I know what I’m talking about.
That was my generation. I had numerous friends who were experimenting with a similar lifestyle. As a matter of fact, my husband and I were attempting a modified version of the back-to-earthers. We lived in rural Indiana in a cabin that we heated entirely with wood. We had a handpump at the kitchen sink where we could draw cold water from the well. And we used an outside toilet.
Not that we had to, mind you, but because we wanted to live like this.
Our elders thought we’d lost our minds. We didn’t care. We were convinced that Hasseltine and Hank were the ones that needed to change.
Flash forward about thirty-five years to 2005 or so and the picture changed, dramatically.

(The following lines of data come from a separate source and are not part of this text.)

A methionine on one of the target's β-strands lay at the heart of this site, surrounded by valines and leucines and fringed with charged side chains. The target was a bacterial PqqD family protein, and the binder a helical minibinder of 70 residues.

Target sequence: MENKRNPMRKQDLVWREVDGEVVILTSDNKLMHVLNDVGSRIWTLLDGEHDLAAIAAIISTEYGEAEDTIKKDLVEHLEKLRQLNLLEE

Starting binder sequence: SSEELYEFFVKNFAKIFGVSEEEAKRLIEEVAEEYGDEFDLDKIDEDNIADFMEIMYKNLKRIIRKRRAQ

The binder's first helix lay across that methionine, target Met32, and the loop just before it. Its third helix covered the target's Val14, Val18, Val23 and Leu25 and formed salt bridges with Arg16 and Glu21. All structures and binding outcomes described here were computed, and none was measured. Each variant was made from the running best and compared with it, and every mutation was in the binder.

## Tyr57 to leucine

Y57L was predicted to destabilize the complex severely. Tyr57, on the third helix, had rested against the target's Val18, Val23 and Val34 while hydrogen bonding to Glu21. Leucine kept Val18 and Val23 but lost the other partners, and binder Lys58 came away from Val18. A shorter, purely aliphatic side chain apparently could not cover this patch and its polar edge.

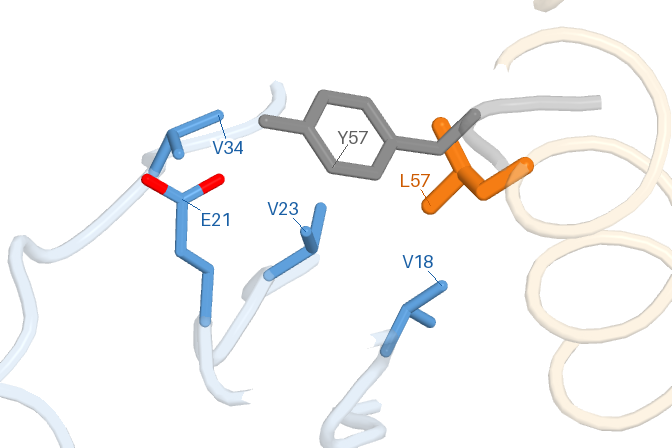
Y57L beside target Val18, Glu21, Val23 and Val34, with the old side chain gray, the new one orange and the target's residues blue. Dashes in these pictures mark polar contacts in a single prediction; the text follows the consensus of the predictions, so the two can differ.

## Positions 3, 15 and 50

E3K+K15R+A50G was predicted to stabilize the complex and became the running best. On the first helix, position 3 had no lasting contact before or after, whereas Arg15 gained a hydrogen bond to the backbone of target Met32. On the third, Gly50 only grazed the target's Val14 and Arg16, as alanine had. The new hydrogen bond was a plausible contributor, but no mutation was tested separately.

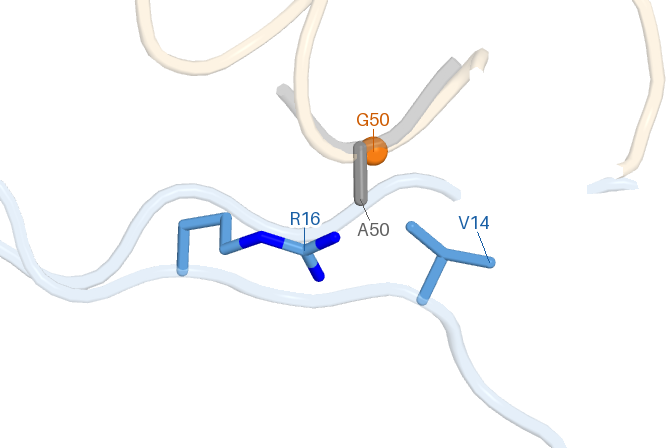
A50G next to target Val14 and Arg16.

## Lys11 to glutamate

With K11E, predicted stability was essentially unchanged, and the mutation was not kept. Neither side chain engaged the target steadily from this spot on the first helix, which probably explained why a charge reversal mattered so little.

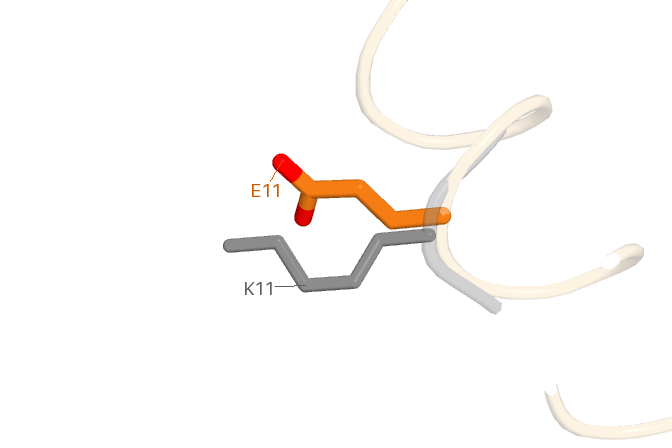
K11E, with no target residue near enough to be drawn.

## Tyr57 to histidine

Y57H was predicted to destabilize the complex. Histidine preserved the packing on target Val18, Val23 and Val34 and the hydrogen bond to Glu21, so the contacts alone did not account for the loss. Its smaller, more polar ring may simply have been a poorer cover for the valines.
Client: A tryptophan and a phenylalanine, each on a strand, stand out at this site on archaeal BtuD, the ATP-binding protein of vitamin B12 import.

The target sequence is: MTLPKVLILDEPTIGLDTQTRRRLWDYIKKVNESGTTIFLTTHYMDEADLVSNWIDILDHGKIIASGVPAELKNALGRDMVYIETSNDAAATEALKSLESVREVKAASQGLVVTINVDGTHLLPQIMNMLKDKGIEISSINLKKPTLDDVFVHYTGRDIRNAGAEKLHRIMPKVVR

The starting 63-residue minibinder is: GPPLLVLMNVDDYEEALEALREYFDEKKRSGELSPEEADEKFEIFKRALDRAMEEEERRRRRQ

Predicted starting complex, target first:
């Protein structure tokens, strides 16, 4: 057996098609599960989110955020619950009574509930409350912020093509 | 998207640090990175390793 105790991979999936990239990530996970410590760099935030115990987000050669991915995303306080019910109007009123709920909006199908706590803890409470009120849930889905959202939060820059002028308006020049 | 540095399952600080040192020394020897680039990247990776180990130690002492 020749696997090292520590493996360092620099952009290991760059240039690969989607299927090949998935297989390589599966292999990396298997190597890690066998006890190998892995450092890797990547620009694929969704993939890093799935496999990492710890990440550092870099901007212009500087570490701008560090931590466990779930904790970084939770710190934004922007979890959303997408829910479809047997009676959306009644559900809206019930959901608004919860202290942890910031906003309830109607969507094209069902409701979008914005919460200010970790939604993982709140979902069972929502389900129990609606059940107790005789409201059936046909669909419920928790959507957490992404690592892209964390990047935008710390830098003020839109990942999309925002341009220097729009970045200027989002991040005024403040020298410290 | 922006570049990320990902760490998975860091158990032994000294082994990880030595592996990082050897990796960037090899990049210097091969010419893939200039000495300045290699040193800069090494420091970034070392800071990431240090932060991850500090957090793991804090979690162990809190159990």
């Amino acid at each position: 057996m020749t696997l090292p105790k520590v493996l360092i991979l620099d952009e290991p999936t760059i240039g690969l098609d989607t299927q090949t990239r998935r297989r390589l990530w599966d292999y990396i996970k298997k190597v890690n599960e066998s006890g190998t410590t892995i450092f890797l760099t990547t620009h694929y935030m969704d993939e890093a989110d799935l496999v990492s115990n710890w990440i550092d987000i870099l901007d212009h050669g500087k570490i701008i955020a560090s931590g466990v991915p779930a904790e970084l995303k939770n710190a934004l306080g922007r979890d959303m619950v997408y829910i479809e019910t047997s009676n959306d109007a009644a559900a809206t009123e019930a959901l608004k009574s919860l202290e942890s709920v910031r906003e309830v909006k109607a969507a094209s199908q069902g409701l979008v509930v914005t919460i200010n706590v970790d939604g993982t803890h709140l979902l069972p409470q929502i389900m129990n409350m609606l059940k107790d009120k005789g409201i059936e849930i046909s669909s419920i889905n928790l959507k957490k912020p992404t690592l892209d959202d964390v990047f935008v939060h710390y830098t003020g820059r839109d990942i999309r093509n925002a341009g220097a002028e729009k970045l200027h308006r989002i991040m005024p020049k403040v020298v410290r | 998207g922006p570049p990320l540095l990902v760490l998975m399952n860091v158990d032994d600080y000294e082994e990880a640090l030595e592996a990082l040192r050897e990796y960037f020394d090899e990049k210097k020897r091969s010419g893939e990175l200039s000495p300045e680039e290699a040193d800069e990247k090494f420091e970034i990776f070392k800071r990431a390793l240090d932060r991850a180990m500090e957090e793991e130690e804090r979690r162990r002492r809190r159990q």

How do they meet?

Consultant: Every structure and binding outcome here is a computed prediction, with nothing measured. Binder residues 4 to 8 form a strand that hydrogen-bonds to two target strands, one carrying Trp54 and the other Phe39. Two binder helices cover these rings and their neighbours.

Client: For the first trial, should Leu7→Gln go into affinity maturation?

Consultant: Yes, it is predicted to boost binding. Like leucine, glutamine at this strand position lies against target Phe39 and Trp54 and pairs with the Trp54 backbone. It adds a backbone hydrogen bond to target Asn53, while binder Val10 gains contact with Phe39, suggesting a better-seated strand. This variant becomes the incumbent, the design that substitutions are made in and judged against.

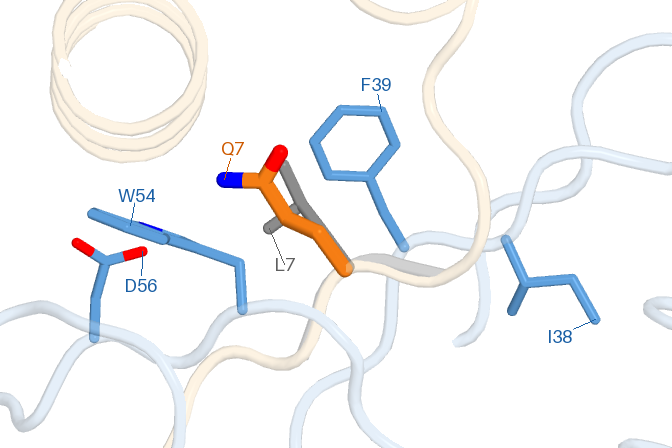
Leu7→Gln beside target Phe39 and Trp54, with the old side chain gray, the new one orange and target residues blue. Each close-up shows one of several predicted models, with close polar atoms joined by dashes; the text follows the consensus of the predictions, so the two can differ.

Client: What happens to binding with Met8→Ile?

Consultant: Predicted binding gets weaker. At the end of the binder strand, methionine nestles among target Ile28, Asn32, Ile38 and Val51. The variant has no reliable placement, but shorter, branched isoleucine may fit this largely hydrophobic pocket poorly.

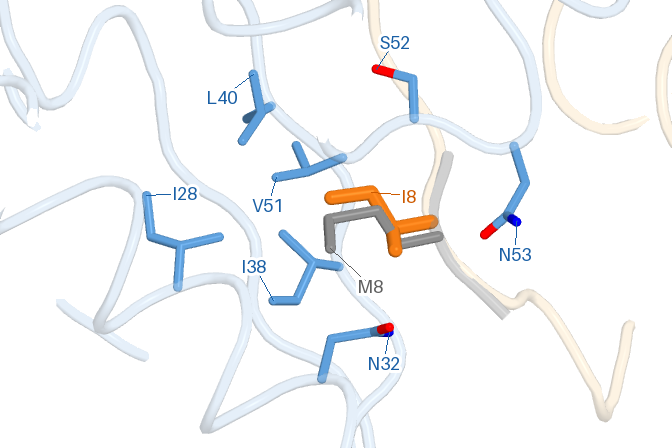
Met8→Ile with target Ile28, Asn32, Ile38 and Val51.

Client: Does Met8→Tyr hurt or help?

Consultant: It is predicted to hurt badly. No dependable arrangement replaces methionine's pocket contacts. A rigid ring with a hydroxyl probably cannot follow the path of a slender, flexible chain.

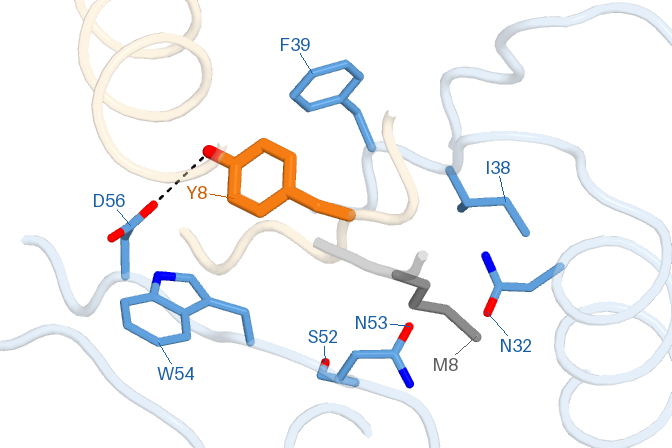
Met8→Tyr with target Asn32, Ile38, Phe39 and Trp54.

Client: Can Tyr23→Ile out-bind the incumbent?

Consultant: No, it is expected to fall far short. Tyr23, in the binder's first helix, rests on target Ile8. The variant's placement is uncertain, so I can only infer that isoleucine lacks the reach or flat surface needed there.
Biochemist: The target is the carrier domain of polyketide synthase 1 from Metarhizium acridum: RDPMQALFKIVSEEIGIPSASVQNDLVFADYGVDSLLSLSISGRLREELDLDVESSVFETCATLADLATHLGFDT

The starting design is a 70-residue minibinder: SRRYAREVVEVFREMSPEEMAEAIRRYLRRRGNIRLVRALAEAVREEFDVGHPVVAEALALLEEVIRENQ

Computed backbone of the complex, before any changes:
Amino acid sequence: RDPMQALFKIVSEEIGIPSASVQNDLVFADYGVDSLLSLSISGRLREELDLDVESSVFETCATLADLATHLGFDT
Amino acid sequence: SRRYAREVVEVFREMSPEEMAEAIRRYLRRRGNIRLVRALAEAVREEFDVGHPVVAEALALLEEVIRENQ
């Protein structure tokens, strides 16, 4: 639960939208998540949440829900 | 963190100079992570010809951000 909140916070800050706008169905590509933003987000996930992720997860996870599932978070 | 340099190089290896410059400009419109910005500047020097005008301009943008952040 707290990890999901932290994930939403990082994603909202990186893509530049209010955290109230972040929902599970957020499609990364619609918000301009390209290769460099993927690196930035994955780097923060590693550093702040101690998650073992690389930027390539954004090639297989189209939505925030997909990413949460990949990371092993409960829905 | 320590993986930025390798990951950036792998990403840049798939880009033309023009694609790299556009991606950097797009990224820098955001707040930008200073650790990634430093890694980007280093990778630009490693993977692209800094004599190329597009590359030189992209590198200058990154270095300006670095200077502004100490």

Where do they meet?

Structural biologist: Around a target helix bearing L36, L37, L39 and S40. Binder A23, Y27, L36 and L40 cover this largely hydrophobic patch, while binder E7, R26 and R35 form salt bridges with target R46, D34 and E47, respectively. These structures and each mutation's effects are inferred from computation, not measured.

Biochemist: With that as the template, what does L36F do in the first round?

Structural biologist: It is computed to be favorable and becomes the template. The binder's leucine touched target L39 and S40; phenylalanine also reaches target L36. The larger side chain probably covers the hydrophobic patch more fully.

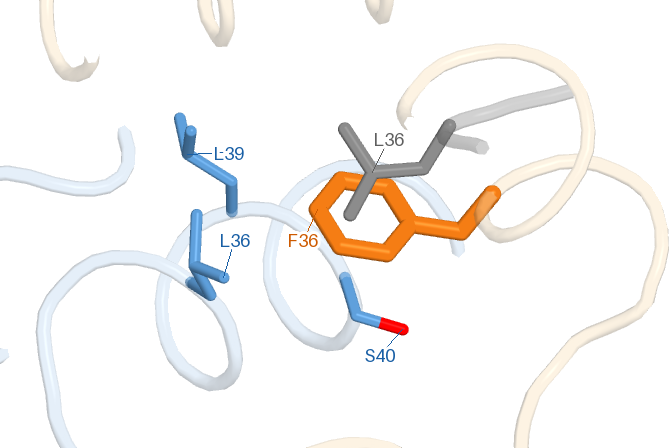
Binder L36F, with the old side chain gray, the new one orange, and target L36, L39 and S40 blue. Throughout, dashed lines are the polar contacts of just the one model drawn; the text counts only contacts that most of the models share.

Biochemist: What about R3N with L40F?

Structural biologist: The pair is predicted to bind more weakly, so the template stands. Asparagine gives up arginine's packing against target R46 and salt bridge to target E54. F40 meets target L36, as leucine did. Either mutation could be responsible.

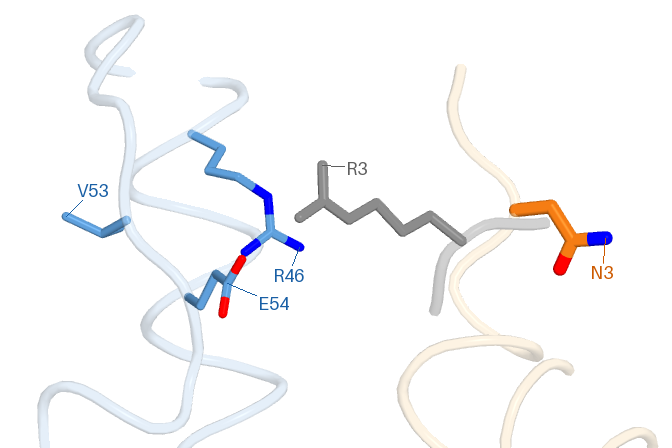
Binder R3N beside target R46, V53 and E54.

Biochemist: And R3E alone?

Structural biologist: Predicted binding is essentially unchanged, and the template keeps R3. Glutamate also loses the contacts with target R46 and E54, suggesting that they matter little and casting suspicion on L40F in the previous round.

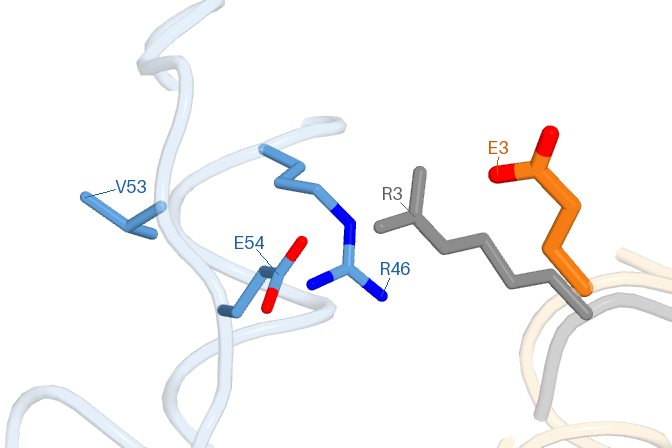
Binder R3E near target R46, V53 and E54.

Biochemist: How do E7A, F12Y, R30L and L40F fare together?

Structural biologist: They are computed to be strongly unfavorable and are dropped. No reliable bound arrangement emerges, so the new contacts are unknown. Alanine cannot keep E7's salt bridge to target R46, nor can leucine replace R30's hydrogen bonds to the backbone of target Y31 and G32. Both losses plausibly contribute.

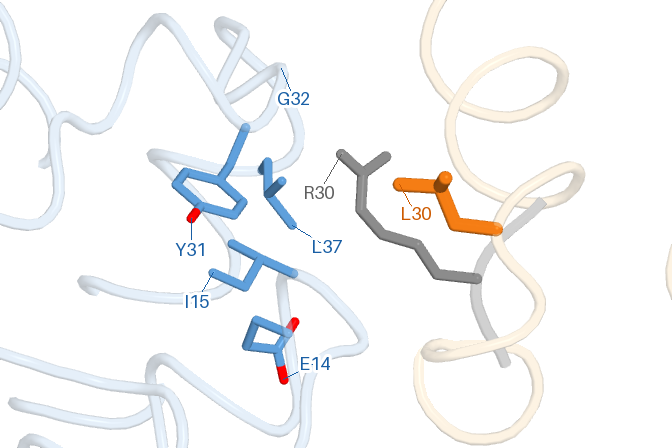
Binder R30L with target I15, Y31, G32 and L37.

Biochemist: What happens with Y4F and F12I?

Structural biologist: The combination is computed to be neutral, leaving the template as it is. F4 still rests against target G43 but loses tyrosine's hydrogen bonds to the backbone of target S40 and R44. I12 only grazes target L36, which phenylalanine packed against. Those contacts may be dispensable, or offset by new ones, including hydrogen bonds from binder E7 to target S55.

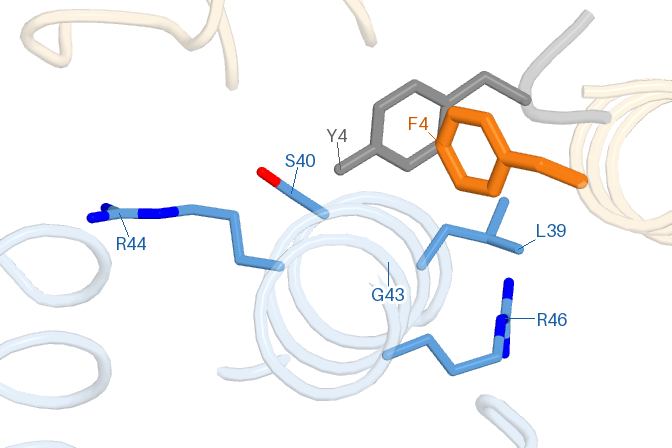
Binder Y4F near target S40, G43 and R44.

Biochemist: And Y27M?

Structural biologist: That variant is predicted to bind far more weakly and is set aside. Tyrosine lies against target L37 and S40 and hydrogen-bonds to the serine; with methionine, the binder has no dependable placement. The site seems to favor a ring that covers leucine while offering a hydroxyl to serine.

Turns out Hasseltine and Hank now read labels and buy some organic produce at the grocery store. It’s easy for them to do so because every large grocery store chain in America now has a huge organic selection in the fresh produce section. The little health food stores that sprang up here and there across America back in the day are struggling to survive because the big chains are out-pricing them.
But here’s the kicker, the thing about slow, hard change that’s so damn weird.
Hasseltine and Hank think that they’ve ALWAYS read labels and purchased organic products. That’s right. Like all humans, they have little to no correct memories of their own personal histories, which was one of resistance to change, often hardcore resistance.
They don’t recall that they drug their feet and were part of a huge group of people that always hate change even when the change that they vehemently resist would improve their lives.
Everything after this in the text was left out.